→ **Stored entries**
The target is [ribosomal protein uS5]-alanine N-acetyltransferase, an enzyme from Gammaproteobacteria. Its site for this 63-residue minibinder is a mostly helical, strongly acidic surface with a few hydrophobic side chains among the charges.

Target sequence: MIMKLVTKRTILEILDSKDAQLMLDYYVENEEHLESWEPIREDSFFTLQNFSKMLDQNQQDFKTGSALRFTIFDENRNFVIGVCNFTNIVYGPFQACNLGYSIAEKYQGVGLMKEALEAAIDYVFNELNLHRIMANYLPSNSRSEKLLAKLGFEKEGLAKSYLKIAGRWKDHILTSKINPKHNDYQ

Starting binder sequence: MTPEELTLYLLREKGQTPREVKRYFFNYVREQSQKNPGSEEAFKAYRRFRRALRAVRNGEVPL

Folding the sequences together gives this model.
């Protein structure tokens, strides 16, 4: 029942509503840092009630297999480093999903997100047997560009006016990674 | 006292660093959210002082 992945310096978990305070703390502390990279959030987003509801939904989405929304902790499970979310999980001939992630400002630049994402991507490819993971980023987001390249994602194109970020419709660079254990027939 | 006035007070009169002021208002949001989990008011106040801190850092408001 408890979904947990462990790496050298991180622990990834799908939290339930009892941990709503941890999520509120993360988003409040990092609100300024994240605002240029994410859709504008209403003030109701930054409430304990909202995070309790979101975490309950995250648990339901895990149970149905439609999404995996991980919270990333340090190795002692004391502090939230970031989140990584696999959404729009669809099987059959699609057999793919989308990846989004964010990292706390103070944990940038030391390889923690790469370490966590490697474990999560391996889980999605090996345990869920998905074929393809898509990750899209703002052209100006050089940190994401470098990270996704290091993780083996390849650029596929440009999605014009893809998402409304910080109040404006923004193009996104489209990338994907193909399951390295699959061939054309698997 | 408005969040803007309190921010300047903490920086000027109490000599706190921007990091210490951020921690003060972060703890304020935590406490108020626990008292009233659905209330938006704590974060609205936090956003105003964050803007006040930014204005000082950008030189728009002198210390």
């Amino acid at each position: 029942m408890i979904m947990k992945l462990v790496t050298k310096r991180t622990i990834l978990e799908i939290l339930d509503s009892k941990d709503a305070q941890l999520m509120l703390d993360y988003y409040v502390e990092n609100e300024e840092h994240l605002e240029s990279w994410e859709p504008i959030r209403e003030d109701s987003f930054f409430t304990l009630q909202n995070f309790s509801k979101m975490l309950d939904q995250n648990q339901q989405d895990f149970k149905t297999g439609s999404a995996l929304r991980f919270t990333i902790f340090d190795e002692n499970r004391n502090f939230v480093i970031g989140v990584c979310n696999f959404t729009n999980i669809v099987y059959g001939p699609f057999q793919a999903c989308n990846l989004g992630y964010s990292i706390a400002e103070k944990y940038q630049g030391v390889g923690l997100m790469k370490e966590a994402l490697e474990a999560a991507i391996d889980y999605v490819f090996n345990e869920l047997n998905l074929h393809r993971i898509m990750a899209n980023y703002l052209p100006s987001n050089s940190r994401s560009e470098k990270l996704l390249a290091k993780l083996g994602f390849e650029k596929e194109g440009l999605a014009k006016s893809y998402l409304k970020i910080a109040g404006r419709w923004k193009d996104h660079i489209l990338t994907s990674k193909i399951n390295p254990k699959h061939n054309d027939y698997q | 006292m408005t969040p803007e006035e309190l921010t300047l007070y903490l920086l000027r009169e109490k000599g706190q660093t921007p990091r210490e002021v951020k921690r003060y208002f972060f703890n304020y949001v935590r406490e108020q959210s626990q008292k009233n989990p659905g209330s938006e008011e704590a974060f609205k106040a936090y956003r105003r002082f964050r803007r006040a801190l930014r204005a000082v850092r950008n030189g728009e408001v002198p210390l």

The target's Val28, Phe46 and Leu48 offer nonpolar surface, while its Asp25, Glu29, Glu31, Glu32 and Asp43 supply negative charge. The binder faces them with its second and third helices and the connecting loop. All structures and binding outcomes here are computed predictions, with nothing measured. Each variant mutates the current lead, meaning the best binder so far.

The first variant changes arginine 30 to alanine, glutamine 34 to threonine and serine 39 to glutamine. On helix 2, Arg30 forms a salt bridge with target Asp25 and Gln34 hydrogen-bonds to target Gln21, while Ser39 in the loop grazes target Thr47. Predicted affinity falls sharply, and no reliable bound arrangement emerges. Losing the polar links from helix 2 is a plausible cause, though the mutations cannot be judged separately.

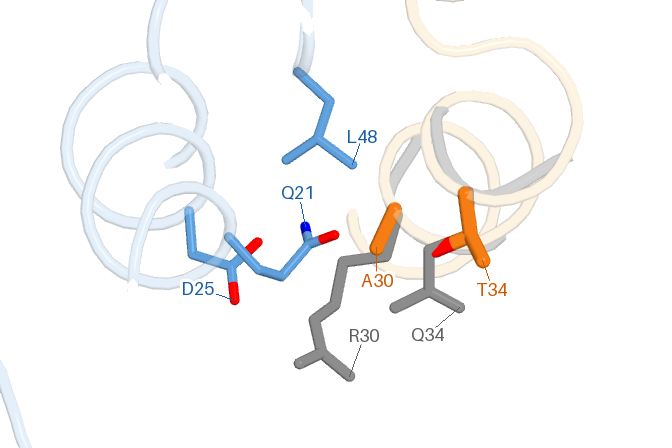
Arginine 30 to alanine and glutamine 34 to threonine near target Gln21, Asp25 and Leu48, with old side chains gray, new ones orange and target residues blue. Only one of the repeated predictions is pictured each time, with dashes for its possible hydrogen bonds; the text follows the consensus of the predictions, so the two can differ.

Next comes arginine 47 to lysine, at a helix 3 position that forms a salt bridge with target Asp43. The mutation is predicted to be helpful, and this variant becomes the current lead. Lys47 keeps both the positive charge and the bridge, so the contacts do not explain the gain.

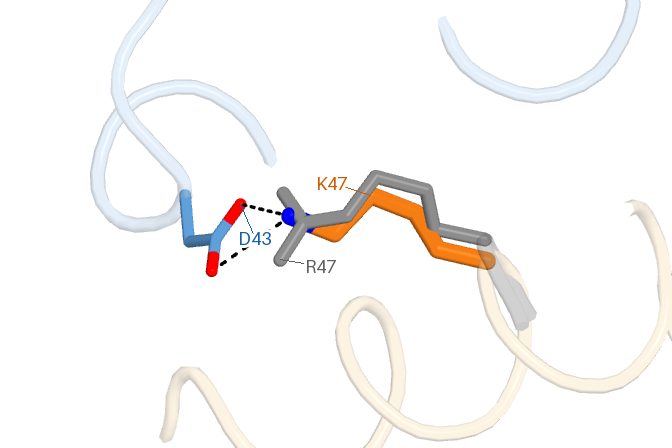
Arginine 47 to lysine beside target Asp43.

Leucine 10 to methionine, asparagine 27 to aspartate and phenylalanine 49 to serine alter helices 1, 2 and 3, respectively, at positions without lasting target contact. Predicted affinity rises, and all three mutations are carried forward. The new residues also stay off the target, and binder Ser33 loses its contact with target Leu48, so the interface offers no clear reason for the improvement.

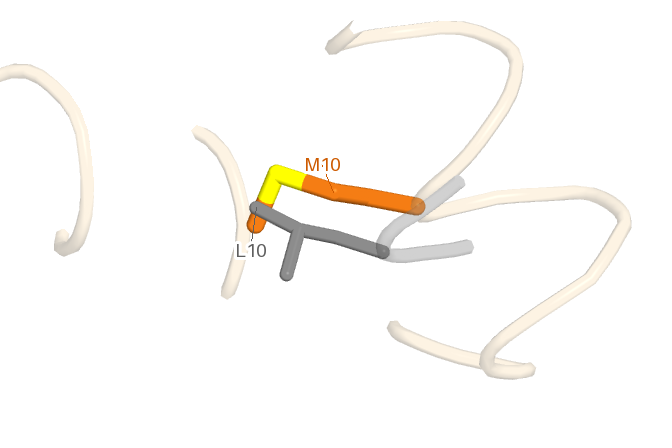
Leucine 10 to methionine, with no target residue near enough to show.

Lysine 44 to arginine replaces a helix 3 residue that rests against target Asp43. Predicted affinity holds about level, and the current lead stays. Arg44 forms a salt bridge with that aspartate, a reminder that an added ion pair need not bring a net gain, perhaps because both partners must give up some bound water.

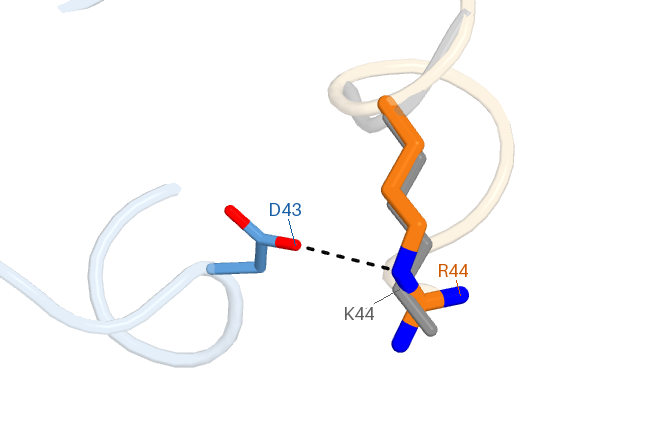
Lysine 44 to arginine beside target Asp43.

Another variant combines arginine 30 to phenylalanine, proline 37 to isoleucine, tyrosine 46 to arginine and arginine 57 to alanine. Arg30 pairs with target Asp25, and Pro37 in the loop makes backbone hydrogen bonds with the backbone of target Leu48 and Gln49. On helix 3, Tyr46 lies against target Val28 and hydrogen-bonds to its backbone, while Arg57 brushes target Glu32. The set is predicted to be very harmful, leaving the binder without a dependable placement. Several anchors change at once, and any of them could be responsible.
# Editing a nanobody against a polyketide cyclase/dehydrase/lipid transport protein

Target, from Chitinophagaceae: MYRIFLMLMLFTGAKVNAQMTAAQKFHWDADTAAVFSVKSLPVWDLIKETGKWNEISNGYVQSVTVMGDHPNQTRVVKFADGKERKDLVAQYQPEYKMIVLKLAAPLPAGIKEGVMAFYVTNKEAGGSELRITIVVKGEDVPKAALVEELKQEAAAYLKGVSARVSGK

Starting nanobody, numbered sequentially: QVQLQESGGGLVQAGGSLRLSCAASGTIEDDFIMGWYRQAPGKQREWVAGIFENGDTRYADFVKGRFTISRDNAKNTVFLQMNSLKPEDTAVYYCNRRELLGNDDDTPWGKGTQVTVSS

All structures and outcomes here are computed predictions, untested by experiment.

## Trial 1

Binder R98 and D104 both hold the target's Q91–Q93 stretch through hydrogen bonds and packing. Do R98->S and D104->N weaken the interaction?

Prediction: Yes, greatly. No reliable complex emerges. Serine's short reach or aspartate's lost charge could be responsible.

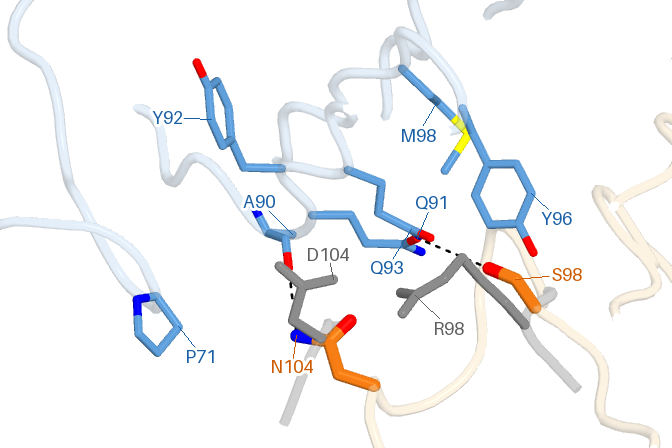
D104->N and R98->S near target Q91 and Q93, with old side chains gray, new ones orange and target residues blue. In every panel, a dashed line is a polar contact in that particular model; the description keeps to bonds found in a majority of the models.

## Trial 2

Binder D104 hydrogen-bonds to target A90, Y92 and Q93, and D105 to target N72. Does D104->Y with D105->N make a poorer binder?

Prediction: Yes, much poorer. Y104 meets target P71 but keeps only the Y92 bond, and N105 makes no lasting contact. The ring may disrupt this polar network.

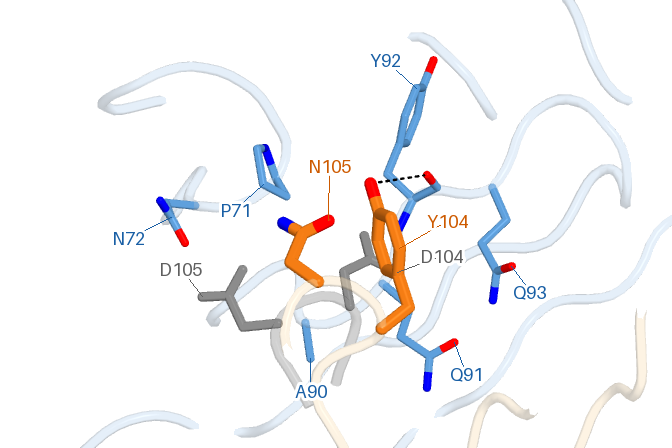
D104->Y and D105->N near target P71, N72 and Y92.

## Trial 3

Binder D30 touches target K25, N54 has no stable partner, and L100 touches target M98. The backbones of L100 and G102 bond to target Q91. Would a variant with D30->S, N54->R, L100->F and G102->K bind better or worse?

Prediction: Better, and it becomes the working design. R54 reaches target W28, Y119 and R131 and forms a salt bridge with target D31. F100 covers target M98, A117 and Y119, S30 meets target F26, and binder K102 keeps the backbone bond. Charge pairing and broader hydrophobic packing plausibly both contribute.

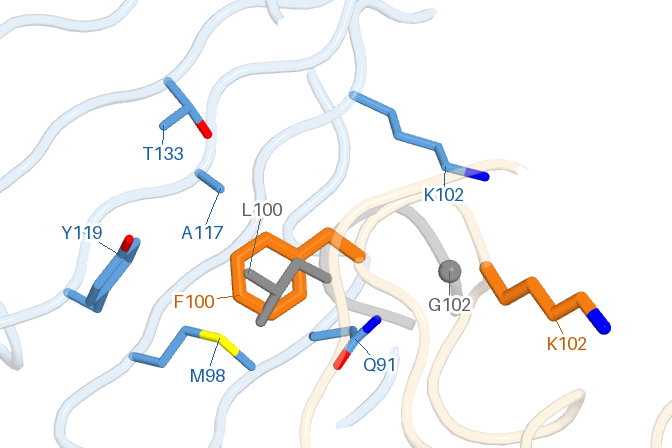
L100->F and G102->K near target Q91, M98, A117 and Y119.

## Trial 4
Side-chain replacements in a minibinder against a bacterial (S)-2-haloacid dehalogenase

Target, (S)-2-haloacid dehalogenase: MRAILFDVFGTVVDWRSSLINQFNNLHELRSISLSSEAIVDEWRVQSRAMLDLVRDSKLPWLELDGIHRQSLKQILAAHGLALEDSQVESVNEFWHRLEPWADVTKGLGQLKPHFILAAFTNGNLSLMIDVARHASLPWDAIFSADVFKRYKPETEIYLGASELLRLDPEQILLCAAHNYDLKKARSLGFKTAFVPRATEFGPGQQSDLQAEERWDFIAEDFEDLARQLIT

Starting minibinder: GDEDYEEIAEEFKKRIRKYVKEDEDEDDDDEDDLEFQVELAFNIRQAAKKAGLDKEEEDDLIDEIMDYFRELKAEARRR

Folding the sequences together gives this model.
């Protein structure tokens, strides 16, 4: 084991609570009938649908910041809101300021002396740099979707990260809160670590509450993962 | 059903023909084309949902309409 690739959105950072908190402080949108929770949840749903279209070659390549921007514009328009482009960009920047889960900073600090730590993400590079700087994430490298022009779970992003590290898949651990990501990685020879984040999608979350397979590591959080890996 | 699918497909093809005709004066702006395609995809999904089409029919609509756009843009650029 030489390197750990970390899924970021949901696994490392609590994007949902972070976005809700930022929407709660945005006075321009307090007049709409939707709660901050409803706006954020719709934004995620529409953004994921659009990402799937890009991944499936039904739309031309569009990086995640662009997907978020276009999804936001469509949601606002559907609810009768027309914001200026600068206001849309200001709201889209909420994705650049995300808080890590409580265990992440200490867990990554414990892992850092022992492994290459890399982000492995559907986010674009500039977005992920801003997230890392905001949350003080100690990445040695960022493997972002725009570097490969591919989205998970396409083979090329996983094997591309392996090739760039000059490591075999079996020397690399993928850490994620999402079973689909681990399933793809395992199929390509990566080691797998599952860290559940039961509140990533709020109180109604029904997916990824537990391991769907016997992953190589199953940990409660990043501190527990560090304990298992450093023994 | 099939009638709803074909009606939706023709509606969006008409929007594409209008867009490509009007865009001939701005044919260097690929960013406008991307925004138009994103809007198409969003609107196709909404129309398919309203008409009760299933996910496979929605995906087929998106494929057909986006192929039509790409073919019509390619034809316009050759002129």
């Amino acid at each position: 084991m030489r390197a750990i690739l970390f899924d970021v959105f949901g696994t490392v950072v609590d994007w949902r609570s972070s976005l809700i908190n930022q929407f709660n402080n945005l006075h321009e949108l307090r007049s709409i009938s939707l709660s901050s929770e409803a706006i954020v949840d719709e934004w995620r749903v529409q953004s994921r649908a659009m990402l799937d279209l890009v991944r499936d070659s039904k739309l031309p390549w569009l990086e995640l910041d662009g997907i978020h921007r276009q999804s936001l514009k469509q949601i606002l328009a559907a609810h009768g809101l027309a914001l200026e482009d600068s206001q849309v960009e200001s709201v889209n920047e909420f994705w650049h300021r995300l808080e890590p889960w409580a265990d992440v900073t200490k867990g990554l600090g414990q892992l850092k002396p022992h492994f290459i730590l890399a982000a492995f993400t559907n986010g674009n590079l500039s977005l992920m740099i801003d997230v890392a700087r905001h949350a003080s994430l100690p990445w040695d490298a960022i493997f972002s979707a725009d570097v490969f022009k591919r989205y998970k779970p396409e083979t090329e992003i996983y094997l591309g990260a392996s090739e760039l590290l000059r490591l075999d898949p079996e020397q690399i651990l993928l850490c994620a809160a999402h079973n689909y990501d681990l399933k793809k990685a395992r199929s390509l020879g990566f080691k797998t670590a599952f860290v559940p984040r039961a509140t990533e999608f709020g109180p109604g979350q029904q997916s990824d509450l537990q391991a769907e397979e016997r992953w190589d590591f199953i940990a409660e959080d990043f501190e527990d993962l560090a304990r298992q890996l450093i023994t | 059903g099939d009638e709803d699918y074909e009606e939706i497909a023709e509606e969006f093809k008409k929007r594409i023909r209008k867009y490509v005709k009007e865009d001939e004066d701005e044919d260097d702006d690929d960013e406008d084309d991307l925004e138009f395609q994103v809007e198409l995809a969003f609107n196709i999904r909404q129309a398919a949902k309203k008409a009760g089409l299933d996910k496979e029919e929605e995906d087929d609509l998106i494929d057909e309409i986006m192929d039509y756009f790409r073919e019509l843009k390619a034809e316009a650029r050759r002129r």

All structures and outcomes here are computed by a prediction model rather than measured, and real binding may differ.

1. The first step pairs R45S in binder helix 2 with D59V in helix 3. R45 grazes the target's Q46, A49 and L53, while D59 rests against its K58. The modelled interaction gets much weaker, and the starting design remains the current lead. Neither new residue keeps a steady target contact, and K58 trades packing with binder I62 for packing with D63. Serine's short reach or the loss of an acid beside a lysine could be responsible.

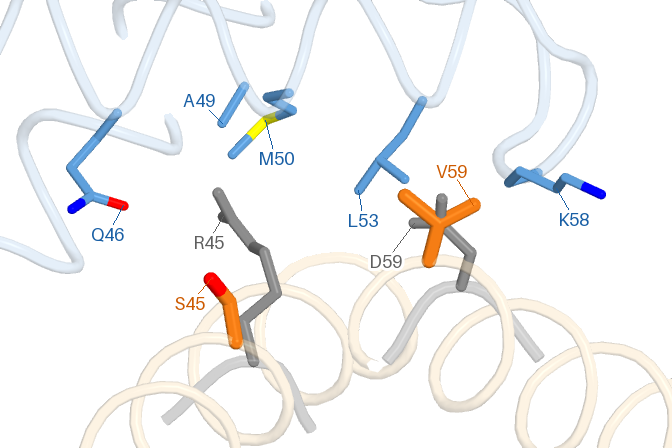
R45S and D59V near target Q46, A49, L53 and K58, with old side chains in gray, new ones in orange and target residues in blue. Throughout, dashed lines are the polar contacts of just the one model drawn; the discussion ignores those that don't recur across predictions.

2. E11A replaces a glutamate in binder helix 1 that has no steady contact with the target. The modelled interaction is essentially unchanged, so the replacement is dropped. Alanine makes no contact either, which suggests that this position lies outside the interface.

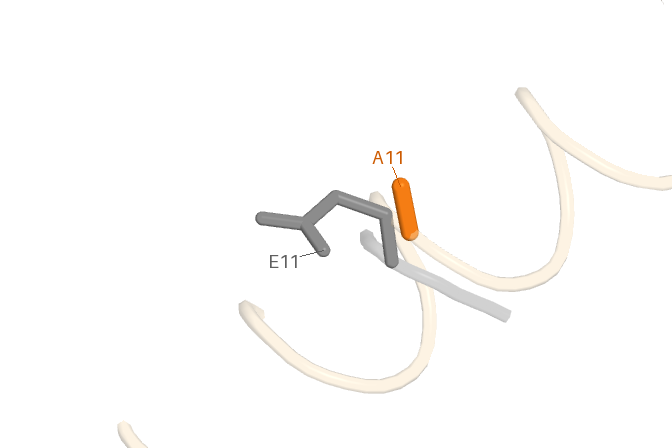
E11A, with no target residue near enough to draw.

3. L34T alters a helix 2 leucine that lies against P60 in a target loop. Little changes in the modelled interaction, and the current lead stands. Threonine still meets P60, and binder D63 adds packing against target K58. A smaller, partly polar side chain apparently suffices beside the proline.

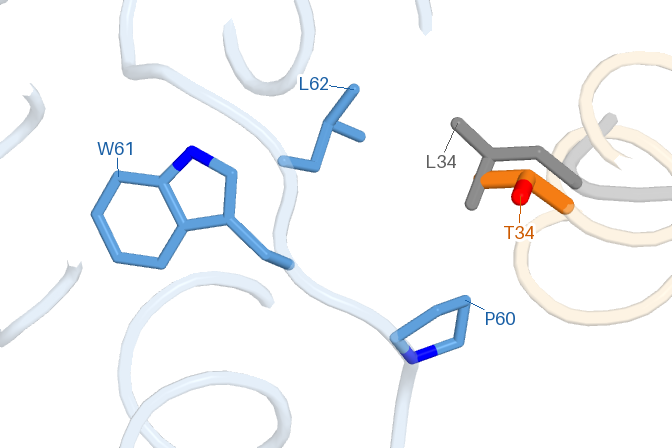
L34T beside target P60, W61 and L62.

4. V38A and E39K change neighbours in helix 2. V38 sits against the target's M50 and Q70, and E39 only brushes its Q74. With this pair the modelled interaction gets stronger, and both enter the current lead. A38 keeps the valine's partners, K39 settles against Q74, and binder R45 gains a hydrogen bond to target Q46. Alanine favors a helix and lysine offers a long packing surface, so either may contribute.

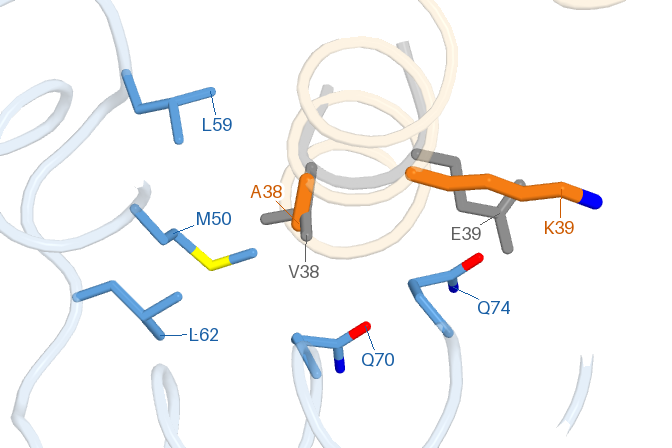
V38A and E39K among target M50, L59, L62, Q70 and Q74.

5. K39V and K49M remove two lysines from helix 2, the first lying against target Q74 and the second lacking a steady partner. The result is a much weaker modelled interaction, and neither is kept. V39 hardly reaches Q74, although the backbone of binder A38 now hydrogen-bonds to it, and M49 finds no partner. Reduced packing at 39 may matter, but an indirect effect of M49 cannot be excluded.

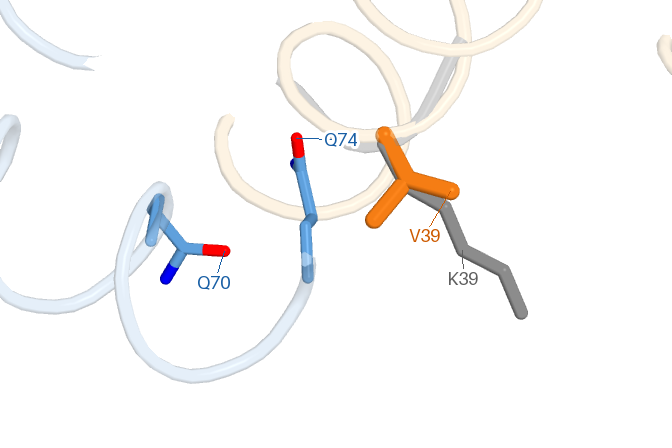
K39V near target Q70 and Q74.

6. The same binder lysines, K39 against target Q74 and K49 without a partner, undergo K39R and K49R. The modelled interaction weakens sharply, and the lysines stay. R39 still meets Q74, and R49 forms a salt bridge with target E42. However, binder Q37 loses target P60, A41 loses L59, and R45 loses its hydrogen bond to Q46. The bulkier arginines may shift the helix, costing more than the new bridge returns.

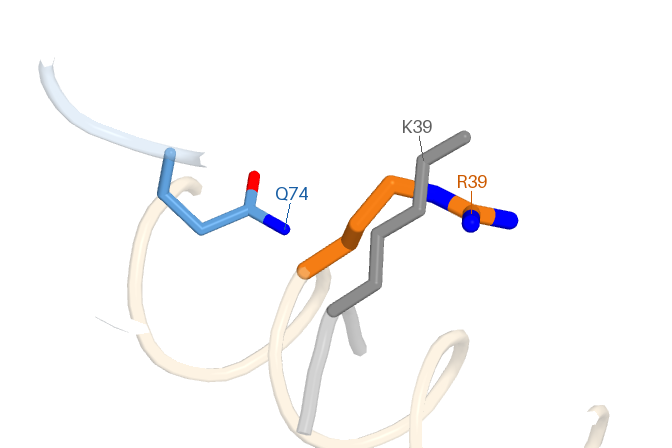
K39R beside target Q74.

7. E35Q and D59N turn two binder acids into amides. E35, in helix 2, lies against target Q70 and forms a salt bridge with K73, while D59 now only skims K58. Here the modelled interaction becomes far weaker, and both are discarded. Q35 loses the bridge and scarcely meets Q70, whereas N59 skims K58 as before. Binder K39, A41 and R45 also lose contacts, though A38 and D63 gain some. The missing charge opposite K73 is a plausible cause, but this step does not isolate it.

→ **EXERCISE AIM**
An exact copy is needed of the entries above, starting at the line that holds "R45S and D59V" and stopping at the line that holds "K39R beside target Q74.", both kept; pictures stay out.

→ **SOLUTION TO THIS PROBLEM**
R45S and D59V near target Q46, A49, L53 and K58, with old side chains in gray, new ones in orange and target residues in blue. Throughout, dashed lines are the polar contacts of just the one model drawn; the discussion ignores those that don't recur across predictions.

2. E11A replaces a glutamate in binder helix 1 that has no steady contact with the target. The modelled interaction is essentially unchanged, so the replacement is dropped. Alanine makes no contact either, which suggests that this position lies outside the interface.

E11A, with no target residue near enough to draw.

3. L34T alters a helix 2 leucine that lies against P60 in a target loop. Little changes in the modelled interaction, and the current lead stands. Threonine still meets P60, and binder D63 adds packing against target K58. A smaller, partly polar side chain apparently suffices beside the proline.

L34T beside target P60, W61 and L62.

4. V38A and E39K change neighbours in helix 2. V38 sits against the target's M50 and Q70, and E39 only brushes its Q74. With this pair the modelled interaction gets stronger, and both enter the current lead. A38 keeps the valine's partners, K39 settles against Q74, and binder R45 gains a hydrogen bond to target Q46. Alanine favors a helix and lysine offers a long packing surface, so either may contribute.

V38A and E39K among target M50, L59, L62, Q70 and Q74.

5. K39V and K49M remove two lysines from helix 2, the first lying against target Q74 and the second lacking a steady partner. The result is a much weaker modelled interaction, and neither is kept. V39 hardly reaches Q74, although the backbone of binder A38 now hydrogen-bonds to it, and M49 finds no partner. Reduced packing at 39 may matter, but an indirect effect of M49 cannot be excluded.

K39V near target Q70 and Q74.

6. The same binder lysines, K39 against target Q74 and K49 without a partner, undergo K39R and K49R. The modelled interaction weakens sharply, and the lysines stay. R39 still meets Q74, and R49 forms a salt bridge with target E42. However, binder Q37 loses target P60, A41 loses L59, and R45 loses its hydrogen bond to Q46. The bulkier arginines may shift the helix, costing more than the new bridge returns.

K39R beside target Q74.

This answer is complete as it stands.